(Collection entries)
▬▬▬▬▬▬

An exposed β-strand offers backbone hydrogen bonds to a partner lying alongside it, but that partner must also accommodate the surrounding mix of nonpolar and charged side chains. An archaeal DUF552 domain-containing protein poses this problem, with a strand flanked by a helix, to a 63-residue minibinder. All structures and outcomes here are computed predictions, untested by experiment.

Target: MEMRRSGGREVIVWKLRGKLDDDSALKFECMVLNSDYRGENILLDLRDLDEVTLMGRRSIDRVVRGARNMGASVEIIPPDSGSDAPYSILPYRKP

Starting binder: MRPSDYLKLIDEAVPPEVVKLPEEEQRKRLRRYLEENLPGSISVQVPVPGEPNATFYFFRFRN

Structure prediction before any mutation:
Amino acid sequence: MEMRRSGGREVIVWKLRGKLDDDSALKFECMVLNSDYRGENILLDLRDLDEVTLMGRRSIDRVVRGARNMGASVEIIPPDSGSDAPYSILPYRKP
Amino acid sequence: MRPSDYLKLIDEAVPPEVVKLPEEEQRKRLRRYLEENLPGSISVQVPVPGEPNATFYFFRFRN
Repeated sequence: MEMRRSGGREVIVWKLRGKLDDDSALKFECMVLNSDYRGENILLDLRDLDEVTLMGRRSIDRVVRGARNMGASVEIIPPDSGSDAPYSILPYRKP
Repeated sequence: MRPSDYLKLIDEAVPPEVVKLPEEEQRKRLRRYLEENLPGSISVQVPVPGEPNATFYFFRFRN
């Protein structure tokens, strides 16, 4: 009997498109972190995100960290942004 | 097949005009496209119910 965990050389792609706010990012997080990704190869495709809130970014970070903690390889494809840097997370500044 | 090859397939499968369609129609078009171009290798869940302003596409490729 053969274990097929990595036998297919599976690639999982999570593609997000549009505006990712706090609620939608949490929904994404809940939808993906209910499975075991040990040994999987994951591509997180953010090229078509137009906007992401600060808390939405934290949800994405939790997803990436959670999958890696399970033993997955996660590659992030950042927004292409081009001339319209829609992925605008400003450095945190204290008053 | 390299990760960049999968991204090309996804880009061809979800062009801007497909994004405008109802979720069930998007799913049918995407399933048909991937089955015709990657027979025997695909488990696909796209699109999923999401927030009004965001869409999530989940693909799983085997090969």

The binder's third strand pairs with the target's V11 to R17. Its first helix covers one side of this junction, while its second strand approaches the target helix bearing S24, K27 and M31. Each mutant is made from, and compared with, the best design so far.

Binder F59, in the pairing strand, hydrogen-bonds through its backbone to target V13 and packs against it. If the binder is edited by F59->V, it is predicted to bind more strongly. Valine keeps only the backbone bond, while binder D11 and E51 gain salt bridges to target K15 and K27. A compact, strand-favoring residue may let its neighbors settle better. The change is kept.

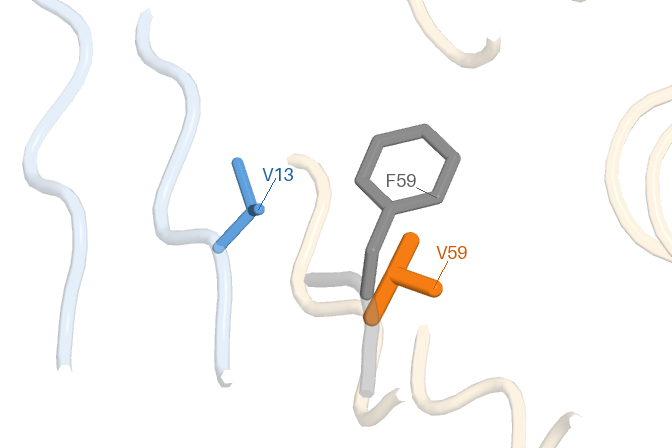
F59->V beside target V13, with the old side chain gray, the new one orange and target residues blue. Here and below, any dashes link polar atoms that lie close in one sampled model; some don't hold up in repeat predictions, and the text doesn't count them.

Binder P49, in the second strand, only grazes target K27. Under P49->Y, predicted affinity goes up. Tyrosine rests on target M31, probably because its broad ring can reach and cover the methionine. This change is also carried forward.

▬▬▬▬▬▬

Copy the data word for word. Pictures do not go in the copy.

(Completed exercise):
An exposed β-strand offers backbone hydrogen bonds to a partner lying alongside it, but that partner must also accommodate the surrounding mix of nonpolar and charged side chains. An archaeal DUF552 domain-containing protein poses this problem, with a strand flanked by a helix, to a 63-residue minibinder. All structures and outcomes here are computed predictions, untested by experiment.

Target: MEMRRSGGREVIVWKLRGKLDDDSALKFECMVLNSDYRGENILLDLRDLDEVTLMGRRSIDRVVRGARNMGASVEIIPPDSGSDAPYSILPYRKP

Starting binder: MRPSDYLKLIDEAVPPEVVKLPEEEQRKRLRRYLEENLPGSISVQVPVPGEPNATFYFFRFRN

Structure prediction before any mutation:
Amino acid sequence: MEMRRSGGREVIVWKLRGKLDDDSALKFECMVLNSDYRGENILLDLRDLDEVTLMGRRSIDRVVRGARNMGASVEIIPPDSGSDAPYSILPYRKP
Amino acid sequence: MRPSDYLKLIDEAVPPEVVKLPEEEQRKRLRRYLEENLPGSISVQVPVPGEPNATFYFFRFRN
Repeated sequence: MEMRRSGGREVIVWKLRGKLDDDSALKFECMVLNSDYRGENILLDLRDLDEVTLMGRRSIDRVVRGARNMGASVEIIPPDSGSDAPYSILPYRKP
Repeated sequence: MRPSDYLKLIDEAVPPEVVKLPEEEQRKRLRRYLEENLPGSISVQVPVPGEPNATFYFFRFRN
């Protein structure tokens, strides 16, 4: 009997498109972190995100960290942004 | 097949005009496209119910 965990050389792609706010990012997080990704190869495709809130970014970070903690390889494809840097997370500044 | 090859397939499968369609129609078009171009290798869940302003596409490729 053969274990097929990595036998297919599976690639999982999570593609997000549009505006990712706090609620939608949490929904994404809940939808993906209910499975075991040990040994999987994951591509997180953010090229078509137009906007992401600060808390939405934290949800994405939790997803990436959670999958890696399970033993997955996660590659992030950042927004292409081009001339319209829609992925605008400003450095945190204290008053 | 390299990760960049999968991204090309996804880009061809979800062009801007497909994004405008109802979720069930998007799913049918995407399933048909991937089955015709990657027979025997695909488990696909796209699109999923999401927030009004965001869409999530989940693909799983085997090969």

The binder's third strand pairs with the target's V11 to R17. Its first helix covers one side of this junction, while its second strand approaches the target helix bearing S24, K27 and M31. Each mutant is made from, and compared with, the best design so far.

Binder F59, in the pairing strand, hydrogen-bonds through its backbone to target V13 and packs against it. If the binder is edited by F59->V, it is predicted to bind more strongly. Valine keeps only the backbone bond, while binder D11 and E51 gain salt bridges to target K15 and K27. A compact, strand-favoring residue may let its neighbors settle better. The change is kept.

F59->V beside target V13, with the old side chain gray, the new one orange and target residues blue. Here and below, any dashes link polar atoms that lie close in one sampled model; some don't hold up in repeat predictions, and the text doesn't count them.

Binder P49, in the second strand, only grazes target K27. Under P49->Y, predicted affinity goes up. Tyrosine rests on target M31, probably because its broad ring can reach and cover the methionine. This change is also carried forward.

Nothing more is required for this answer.